The system isn’t just aging - it’s weak. Infrastructure is crumbling, the grid is fraying, trust in institutions is eroding, and resilience has quietly become a personal responsibility.
In this gripping episode of the AI On Podcast, I sit down with Jordan - a senior insurance underwriter turned off-grid strategist - who has spent over 15 years modeling catastrophic risks for industry and now lives the solutions.
Today, he’s sounding the alarm on just how thin our layer of modern civilization really is - and what you should be doing now to prepare for the disruptions ahead.

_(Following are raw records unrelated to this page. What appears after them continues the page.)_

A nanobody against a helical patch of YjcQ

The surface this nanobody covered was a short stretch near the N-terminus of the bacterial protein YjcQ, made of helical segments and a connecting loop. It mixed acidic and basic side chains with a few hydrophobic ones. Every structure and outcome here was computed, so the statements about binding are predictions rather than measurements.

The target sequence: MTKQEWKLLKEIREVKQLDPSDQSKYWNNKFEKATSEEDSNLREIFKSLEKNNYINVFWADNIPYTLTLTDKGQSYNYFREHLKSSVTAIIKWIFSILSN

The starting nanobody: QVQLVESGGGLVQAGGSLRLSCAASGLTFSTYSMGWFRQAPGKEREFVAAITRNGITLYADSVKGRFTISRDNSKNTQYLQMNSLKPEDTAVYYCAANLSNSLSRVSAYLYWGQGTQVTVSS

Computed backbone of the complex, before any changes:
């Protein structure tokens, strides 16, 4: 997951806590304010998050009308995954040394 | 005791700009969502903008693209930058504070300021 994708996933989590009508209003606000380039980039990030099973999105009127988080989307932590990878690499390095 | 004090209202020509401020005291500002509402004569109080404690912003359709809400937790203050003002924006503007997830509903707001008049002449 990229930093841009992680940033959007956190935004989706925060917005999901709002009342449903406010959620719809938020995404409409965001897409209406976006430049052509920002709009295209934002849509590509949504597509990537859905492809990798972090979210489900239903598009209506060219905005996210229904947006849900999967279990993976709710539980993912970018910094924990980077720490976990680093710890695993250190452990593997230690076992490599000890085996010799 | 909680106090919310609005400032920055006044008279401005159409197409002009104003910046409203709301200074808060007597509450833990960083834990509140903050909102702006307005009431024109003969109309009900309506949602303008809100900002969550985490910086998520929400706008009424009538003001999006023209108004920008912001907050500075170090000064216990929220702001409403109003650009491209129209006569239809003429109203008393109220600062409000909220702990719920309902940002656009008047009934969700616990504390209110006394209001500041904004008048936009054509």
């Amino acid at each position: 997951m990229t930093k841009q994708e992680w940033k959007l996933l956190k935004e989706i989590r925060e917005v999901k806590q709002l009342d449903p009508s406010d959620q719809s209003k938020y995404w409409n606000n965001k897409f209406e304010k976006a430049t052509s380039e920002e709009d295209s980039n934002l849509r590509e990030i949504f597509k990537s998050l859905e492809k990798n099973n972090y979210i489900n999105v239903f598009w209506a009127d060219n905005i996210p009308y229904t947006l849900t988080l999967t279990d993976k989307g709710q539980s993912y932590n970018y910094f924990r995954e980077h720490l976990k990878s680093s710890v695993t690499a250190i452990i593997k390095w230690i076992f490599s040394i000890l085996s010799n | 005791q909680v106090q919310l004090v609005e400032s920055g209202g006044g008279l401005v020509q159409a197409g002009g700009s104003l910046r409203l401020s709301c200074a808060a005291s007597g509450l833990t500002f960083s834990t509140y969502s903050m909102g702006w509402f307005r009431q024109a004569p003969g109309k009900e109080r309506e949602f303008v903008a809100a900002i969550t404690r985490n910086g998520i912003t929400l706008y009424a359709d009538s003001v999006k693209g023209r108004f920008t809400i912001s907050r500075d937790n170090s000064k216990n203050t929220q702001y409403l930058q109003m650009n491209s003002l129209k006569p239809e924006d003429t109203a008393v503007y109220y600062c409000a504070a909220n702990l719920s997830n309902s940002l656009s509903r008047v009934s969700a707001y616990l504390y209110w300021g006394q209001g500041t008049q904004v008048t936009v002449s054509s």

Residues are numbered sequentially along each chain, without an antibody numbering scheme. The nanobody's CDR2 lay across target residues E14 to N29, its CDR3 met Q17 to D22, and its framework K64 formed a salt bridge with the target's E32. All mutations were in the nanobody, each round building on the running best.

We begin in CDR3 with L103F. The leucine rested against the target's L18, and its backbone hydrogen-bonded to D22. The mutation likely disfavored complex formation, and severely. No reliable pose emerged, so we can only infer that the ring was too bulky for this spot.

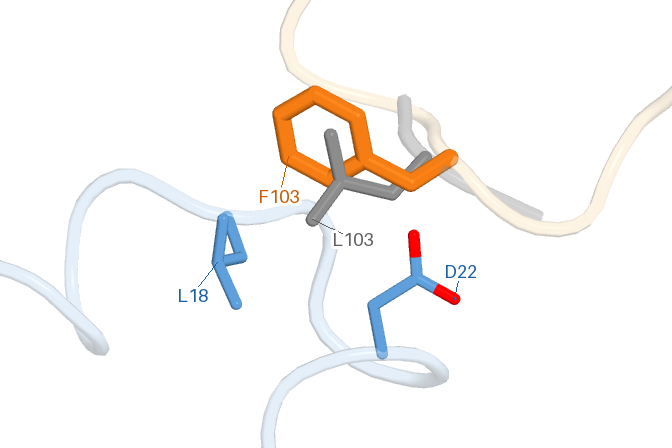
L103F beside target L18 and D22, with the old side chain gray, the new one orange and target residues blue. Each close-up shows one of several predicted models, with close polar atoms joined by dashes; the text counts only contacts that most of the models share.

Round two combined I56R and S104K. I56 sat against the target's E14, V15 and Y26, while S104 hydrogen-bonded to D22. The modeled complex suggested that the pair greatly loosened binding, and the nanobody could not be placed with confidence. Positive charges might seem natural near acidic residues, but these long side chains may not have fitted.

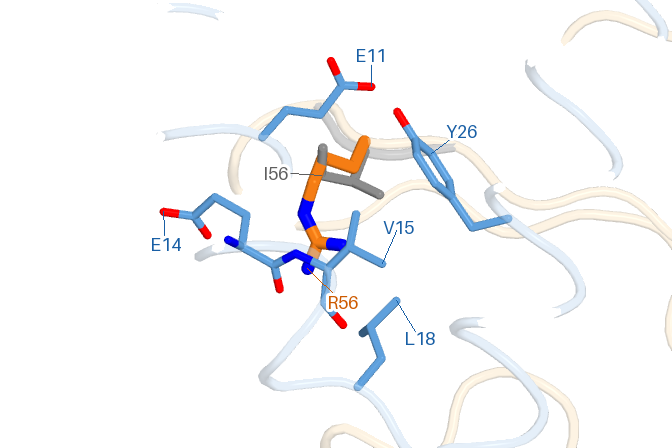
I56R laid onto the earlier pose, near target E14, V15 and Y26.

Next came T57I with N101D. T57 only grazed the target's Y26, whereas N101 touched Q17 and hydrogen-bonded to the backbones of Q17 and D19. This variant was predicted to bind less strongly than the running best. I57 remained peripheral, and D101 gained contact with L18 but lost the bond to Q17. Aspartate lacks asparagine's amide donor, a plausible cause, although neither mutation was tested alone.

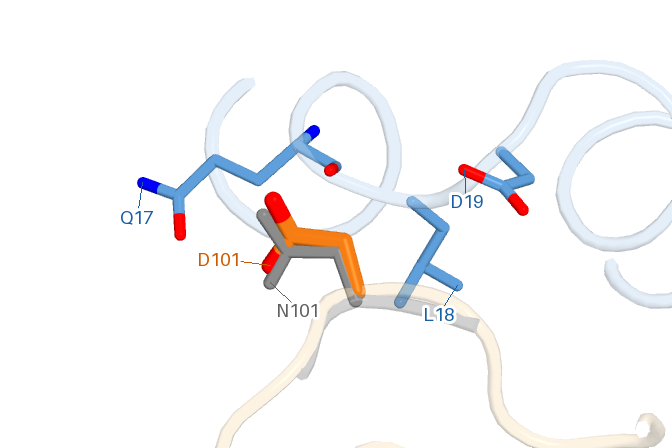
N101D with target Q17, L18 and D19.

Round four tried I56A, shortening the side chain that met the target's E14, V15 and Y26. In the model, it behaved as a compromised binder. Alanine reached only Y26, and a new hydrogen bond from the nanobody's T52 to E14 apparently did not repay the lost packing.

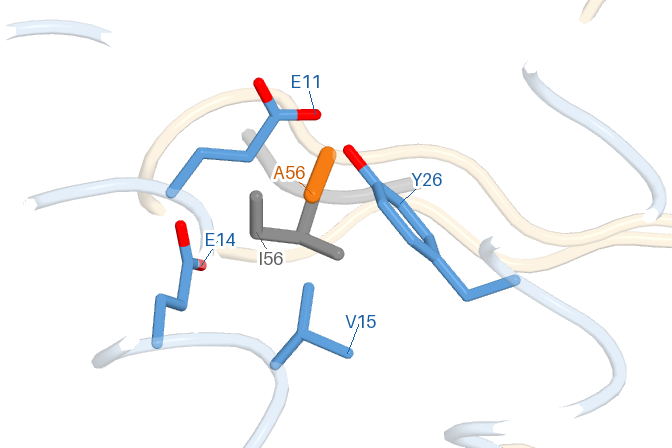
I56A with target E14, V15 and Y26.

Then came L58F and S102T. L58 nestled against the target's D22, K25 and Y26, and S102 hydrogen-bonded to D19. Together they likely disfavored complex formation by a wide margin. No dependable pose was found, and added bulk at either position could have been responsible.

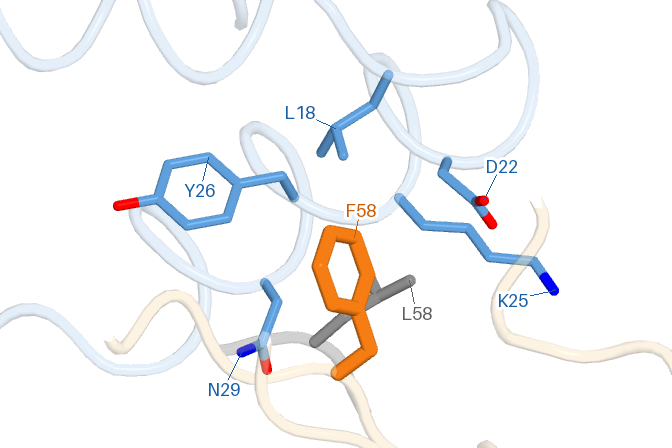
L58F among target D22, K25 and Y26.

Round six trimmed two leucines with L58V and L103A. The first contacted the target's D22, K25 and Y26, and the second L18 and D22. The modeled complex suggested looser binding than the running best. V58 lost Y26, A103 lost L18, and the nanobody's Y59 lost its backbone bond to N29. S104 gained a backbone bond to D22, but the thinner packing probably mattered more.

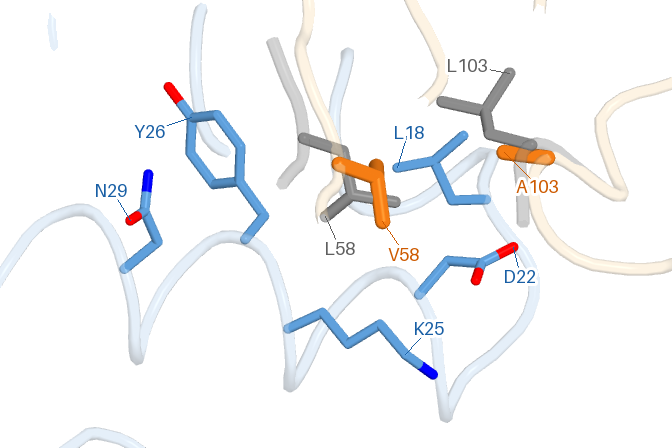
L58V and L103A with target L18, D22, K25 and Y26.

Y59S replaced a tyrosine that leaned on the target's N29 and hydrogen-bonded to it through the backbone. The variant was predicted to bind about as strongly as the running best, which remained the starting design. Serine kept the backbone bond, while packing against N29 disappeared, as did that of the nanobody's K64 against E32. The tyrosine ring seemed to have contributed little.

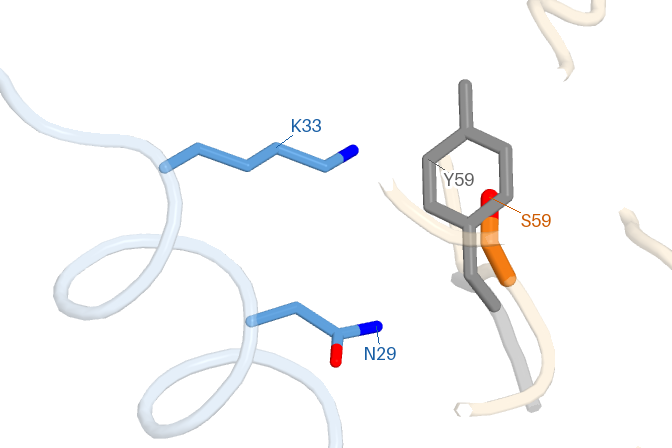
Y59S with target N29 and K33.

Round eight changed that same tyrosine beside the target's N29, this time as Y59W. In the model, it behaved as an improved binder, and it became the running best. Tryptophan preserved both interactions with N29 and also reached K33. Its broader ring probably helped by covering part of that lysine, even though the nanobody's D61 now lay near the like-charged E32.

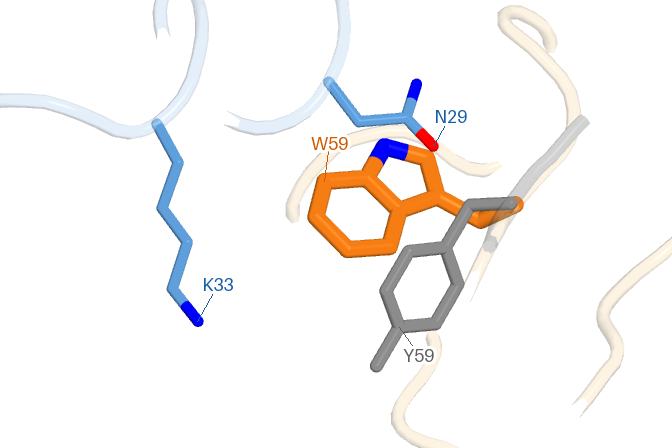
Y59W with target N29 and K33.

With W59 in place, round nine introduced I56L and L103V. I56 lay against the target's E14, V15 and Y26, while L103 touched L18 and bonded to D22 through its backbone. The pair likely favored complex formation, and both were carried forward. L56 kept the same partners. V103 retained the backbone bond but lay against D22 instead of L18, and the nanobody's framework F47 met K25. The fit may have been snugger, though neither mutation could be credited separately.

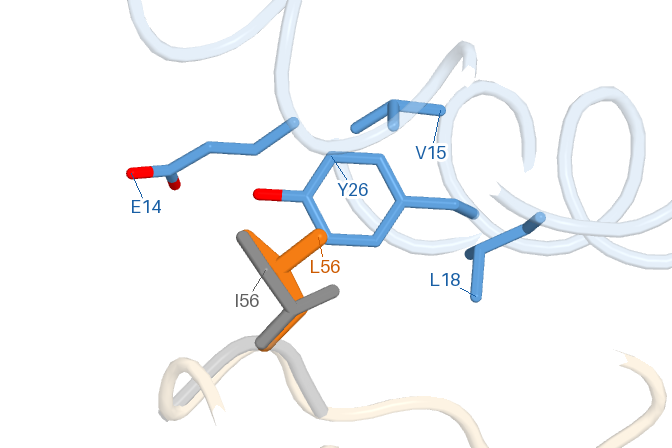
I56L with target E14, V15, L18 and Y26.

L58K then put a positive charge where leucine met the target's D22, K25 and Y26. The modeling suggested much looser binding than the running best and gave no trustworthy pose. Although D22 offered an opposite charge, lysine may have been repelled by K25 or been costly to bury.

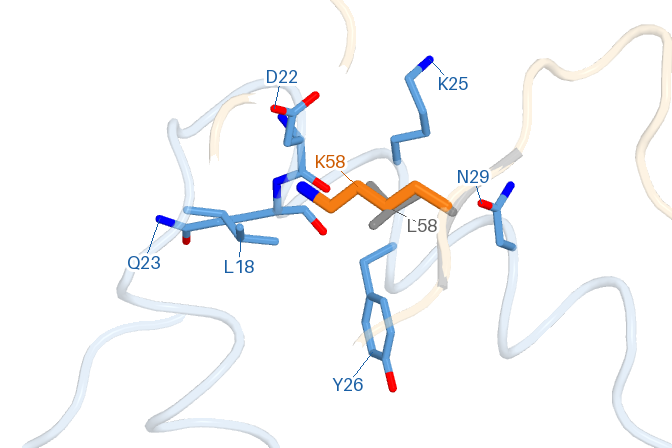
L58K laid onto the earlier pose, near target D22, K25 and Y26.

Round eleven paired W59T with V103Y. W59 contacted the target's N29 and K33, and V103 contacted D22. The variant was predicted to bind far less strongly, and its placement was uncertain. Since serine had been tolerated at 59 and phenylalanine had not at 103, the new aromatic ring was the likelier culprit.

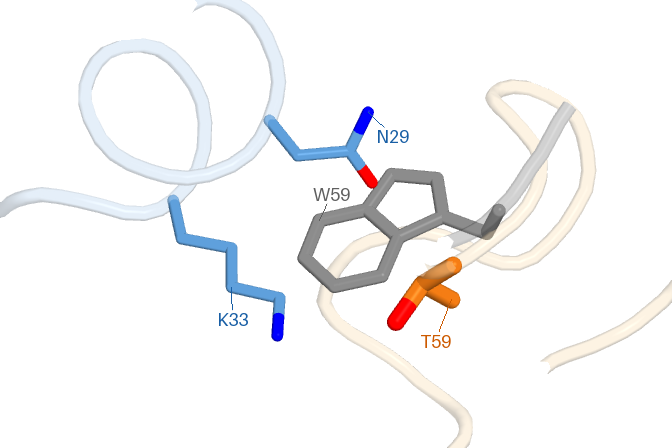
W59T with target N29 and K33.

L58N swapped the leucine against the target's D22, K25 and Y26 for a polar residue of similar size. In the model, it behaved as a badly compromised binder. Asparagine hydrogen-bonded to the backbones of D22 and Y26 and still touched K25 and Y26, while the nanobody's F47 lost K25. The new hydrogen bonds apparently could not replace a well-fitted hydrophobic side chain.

▶️ Full length version available on YouTube
💬 Carry on the conversation with the AI version of Jordan here
In this episode, we unpack:
✅ What most people (and companies) get dangerously wrong about systemic risk
✅ What a real seven-day grid collapse would look like - from hour 1 to week 1
✅ The most practical steps to build resilience without fear or fantasy
✅ Why the next financial shock may be more about trust than money
✅ The one item every household should act on in the next 24 hours
Jordan doesn’t sell fear - he teaches calm, calculated readiness. If you’ve ever wondered whether your family could function without power, the phone, or the tap... this is the episode you can’t afford to skip.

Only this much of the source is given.